» Your goal
From the listing that follows, reproduce only the lines from the one holding "The p.Val60Ile variant" through the one holding "The binder's p.Val60Ile", both included, with no pictures.

··· Data for this task ···

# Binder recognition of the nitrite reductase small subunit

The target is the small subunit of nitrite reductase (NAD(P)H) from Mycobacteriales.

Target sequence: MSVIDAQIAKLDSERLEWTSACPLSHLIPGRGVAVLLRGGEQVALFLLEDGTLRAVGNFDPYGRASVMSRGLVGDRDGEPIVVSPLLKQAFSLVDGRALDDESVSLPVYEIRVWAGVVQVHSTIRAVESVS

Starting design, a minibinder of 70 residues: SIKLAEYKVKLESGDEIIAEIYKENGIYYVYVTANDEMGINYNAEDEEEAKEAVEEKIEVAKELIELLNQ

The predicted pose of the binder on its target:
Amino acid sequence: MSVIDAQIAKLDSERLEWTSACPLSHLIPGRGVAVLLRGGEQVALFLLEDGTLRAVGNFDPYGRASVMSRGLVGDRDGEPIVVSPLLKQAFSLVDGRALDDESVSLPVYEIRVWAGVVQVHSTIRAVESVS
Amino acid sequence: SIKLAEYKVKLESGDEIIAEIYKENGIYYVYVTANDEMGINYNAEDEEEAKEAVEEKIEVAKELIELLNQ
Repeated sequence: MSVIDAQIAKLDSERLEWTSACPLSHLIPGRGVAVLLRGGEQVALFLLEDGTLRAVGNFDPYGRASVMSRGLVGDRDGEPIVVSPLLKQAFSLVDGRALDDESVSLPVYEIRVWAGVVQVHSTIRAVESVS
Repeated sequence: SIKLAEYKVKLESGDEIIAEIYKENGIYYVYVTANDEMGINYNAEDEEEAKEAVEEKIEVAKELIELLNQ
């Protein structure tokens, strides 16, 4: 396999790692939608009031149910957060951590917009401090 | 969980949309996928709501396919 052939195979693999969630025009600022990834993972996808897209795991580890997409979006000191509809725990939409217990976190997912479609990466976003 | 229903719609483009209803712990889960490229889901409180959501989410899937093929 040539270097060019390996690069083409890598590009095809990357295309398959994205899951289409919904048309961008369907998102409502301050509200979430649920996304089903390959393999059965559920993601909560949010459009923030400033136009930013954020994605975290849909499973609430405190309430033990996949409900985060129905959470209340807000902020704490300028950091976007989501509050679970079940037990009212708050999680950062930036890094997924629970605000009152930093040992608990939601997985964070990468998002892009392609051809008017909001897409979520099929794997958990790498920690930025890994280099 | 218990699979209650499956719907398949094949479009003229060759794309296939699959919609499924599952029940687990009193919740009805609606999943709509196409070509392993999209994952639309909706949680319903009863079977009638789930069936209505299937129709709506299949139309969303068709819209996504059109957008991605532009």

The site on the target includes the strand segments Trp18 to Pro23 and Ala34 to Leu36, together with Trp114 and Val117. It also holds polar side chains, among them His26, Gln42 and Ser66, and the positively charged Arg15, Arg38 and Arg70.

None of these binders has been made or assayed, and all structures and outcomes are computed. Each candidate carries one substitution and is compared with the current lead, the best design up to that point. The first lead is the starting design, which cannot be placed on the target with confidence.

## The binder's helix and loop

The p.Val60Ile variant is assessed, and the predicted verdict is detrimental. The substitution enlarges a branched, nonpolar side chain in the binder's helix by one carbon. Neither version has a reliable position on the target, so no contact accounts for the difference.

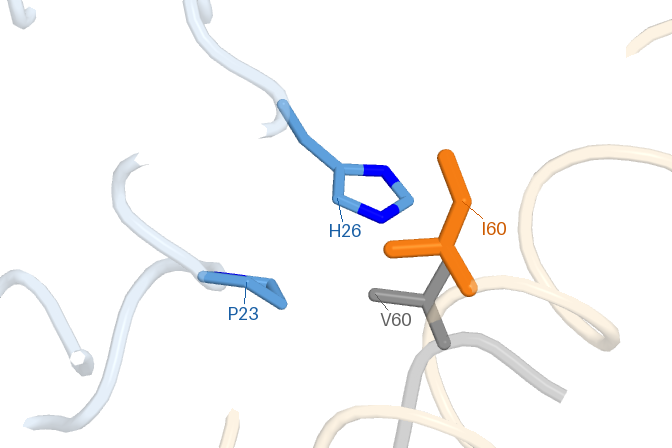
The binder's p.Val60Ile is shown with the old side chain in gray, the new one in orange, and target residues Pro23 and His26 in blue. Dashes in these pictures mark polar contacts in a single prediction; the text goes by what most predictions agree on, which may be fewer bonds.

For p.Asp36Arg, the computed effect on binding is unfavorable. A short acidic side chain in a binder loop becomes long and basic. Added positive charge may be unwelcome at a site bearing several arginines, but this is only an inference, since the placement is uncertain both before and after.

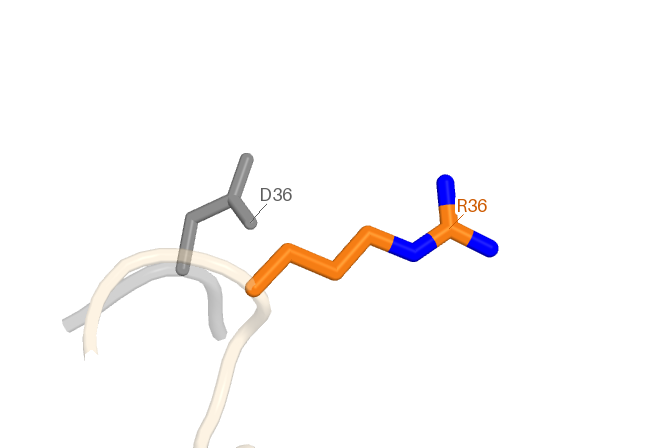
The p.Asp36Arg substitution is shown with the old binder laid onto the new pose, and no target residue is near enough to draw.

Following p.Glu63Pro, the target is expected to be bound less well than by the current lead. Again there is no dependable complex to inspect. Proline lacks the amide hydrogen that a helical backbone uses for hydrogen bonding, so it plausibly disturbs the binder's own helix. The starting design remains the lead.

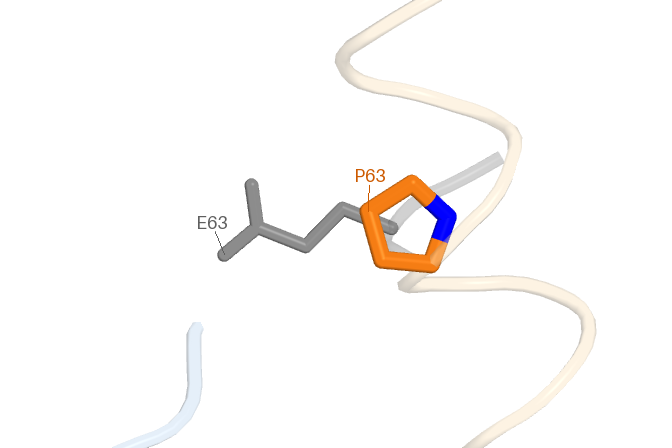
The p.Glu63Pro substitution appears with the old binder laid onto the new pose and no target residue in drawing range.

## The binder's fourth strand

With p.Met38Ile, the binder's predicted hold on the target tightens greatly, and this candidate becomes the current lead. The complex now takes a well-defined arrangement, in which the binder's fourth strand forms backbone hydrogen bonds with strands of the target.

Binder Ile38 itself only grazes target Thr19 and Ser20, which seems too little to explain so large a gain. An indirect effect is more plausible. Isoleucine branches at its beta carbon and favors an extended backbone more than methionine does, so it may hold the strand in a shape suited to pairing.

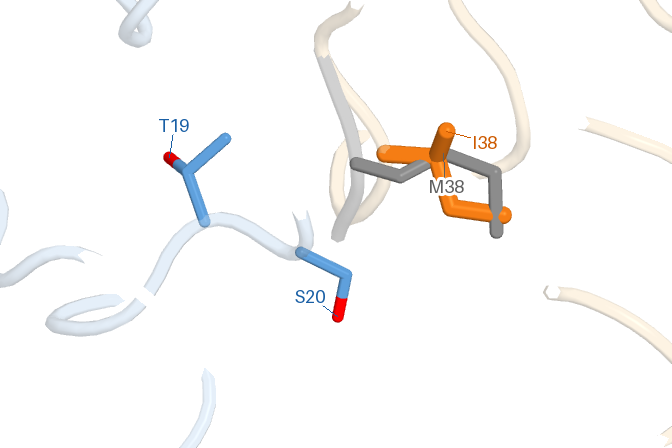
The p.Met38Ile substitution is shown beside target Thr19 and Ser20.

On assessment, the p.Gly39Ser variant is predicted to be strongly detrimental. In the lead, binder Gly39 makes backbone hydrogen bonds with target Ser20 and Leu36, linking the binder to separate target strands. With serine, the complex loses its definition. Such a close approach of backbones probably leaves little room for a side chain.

···

» Reply
The p.Val60Ile variant is assessed, and the predicted verdict is detrimental. The substitution enlarges a branched, nonpolar side chain in the binder's helix by one carbon. Neither version has a reliable position on the target, so no contact accounts for the difference.

The binder's p.Val60Ile is shown with the old side chain in gray, the new one in orange, and target residues Pro23 and His26 in blue. Dashes in these pictures mark polar contacts in a single prediction; the text goes by what most predictions agree on, which may be fewer bonds.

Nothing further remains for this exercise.